State the count of lines below featuring the word "nanobody", and write nothing further.

..............................

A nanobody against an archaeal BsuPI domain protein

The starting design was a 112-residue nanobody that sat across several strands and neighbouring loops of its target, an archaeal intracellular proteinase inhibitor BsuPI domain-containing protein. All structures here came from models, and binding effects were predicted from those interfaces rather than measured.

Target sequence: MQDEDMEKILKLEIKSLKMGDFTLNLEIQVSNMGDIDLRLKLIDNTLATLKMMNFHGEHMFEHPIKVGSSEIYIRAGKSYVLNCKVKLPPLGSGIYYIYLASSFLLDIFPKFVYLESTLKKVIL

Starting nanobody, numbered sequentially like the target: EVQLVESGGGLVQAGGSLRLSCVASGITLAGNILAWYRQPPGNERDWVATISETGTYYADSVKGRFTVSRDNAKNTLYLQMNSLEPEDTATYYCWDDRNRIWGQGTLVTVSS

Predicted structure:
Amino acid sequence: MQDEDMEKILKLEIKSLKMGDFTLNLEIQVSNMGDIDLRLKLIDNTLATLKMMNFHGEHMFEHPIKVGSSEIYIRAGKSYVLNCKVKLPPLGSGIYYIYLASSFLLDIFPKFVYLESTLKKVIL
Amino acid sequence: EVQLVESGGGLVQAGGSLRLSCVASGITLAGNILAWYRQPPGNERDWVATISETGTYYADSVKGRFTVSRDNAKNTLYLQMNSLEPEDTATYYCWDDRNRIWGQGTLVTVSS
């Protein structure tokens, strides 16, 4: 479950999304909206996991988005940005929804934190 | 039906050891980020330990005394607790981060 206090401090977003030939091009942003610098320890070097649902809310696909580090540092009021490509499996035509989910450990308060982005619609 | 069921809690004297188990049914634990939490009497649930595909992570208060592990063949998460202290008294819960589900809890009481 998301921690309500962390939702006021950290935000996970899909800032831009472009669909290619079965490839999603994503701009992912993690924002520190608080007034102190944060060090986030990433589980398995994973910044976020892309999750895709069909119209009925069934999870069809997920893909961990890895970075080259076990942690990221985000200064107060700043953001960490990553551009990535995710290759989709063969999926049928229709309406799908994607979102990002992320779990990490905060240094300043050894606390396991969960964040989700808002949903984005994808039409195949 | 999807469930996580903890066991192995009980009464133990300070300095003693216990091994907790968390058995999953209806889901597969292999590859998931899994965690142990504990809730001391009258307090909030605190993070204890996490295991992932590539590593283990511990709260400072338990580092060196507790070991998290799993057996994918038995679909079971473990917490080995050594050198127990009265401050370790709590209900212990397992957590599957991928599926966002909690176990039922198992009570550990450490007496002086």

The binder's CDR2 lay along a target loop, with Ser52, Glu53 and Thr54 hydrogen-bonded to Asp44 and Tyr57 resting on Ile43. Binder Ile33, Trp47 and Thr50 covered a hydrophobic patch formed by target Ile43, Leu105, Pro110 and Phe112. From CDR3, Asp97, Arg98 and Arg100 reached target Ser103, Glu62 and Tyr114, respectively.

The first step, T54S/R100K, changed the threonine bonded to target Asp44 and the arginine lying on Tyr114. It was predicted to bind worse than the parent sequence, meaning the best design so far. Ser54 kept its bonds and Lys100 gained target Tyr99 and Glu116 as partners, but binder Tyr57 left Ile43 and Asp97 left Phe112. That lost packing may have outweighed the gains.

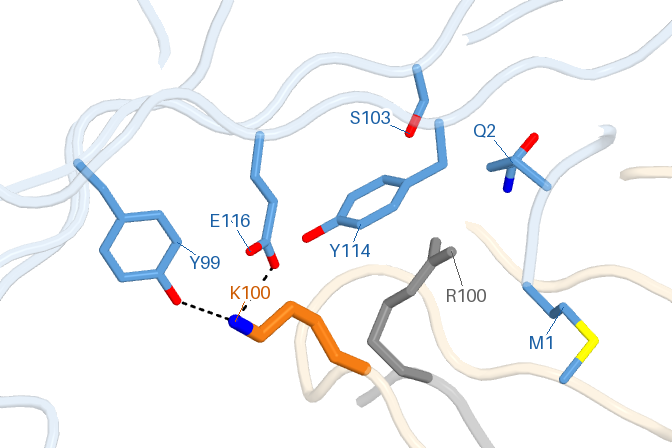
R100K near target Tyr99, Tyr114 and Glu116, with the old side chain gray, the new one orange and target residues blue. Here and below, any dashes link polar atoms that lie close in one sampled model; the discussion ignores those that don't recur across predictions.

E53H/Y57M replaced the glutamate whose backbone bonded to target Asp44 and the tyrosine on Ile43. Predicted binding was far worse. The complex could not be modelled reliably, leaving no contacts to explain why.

..............................

◆ **ANSWER TO THIS TASK**: 3